In un lungo dialogo, ricostruito in base ai ricordi di Isabella, la figlia pone alla madre tutte le domande tenute in serbo per anni, domande che in passato avevano ricevuto come risposta solo silenzi. Dopo aver finalmente sentito la voce della madre raccontare la propria verità, Isabella dice:
“(…) Ma ora che ascolto mia madre, ora che lei può parlare, mi rendo conto che devo accettarlo: sono figlia di una violenza, e lo sarei anche se i miei genitori si fossero tanto amati, come in un bel fotoromanzo. L’amore al tempo delle colonie è impastato di ferocia. Un pugnale affilato minaccia e uccide, anche se lo spalmi di miele. Sono la figlia di un razzista, uno che in tutti i modi ha cercato l’oblio per la sua avventura africana. Uno che con le sue bugie ha rovinato la vita di sei persone” (Timira, p. 375).
La biografia di Isabella ci mostra la complessità dei meccanismi di oppressione intersezionale di etnia e genere e gli impatti del potere eteropatriarcale sulla vita delle donne.
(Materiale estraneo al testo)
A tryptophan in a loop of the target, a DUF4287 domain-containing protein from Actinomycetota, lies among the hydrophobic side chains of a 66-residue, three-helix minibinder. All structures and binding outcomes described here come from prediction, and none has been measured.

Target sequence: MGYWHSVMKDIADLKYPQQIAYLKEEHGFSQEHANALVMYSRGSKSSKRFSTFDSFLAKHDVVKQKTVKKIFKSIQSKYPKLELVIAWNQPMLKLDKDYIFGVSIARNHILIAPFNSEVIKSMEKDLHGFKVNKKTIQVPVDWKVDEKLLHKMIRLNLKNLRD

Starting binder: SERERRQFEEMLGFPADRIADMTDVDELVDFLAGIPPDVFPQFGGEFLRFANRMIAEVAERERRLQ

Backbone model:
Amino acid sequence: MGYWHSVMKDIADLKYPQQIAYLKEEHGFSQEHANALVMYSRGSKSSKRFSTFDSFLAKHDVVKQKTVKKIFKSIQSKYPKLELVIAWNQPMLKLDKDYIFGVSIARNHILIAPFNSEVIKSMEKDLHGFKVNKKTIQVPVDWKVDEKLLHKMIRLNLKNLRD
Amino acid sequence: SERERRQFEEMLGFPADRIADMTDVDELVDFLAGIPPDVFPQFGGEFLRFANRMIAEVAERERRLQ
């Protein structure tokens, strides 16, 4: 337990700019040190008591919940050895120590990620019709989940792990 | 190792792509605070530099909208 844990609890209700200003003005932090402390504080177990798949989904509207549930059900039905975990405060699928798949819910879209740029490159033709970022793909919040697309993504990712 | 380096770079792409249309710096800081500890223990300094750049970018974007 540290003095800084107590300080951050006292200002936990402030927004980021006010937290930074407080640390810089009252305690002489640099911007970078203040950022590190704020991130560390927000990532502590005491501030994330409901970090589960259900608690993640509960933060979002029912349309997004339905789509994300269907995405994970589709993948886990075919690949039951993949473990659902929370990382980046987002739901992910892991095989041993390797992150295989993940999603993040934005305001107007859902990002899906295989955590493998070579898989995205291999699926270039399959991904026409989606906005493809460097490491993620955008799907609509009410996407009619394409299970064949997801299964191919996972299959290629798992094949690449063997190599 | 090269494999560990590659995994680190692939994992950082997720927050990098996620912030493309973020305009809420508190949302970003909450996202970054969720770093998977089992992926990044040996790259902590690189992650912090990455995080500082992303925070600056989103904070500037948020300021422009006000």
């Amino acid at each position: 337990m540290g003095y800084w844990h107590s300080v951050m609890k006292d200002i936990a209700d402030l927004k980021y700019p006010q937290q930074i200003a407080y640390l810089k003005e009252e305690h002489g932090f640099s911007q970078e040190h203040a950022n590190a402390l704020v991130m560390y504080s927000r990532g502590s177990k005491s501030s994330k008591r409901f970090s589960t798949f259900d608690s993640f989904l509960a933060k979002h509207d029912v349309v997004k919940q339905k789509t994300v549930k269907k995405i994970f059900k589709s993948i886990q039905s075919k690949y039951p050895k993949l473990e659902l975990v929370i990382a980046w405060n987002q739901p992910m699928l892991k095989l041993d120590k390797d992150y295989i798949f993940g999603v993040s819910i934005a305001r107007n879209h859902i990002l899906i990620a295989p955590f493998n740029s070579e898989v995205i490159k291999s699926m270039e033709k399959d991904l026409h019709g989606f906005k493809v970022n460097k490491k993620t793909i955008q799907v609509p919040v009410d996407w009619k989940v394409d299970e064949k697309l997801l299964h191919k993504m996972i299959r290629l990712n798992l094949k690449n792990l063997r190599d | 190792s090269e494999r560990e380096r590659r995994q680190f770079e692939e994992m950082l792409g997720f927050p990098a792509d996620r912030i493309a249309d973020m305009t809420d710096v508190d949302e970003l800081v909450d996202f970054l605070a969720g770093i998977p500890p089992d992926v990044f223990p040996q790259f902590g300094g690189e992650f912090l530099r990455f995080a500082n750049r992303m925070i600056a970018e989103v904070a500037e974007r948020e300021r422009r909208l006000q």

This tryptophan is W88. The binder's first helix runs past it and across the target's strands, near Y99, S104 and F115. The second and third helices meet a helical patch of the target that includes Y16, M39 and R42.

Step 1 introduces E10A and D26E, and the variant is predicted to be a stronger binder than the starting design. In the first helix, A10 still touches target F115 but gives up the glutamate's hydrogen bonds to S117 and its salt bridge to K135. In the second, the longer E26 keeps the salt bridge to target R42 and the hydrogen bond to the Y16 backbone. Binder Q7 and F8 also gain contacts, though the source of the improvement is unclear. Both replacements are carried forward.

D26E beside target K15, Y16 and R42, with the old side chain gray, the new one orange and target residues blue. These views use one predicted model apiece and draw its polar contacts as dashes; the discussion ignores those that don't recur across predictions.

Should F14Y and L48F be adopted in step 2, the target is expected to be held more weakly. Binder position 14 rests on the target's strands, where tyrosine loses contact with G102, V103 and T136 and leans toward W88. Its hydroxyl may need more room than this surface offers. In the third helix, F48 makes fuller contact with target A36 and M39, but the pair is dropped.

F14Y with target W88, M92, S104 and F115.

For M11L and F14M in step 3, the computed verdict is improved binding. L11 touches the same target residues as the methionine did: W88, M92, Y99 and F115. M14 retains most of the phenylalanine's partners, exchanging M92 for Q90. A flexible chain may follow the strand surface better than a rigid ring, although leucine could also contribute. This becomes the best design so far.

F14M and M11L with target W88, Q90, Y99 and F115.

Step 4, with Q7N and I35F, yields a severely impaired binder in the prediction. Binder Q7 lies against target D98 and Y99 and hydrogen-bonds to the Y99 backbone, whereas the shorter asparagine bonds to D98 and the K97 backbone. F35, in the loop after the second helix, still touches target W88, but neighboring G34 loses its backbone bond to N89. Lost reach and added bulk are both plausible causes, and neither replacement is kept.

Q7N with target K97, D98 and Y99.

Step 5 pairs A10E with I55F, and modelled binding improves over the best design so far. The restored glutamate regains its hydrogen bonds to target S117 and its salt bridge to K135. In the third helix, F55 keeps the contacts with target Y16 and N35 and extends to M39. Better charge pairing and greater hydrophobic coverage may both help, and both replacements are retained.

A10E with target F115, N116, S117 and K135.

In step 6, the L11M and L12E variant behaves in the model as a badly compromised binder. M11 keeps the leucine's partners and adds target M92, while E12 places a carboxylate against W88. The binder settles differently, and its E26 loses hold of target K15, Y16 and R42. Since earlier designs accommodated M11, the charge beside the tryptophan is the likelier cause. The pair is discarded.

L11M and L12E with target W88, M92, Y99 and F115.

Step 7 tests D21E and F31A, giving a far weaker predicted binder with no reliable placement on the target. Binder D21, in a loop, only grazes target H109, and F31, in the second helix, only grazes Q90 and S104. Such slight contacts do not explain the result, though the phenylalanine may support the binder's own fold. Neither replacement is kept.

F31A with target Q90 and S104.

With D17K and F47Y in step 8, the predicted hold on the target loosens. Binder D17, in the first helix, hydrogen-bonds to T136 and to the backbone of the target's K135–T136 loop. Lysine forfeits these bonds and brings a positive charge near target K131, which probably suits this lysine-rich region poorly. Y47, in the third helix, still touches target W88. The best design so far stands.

Emerge anche il fatto che le donne non sono oppresse allo stesso modo e che alcune donne possano soggiogarne altre, secondo la posizione sociale in cui si trovano. È dunque fondamentale posizionarsi e prendere coscienza di sé, mettendo in atto pratiche riflessive che ci spingano e ci obblighino a riconoscere le logiche di potere e privilegio in cui operiamo.
Angelica Pesarini
Docente di Sociologia e Ricercatrice, attiva nelle lotte internazionali antirazziste.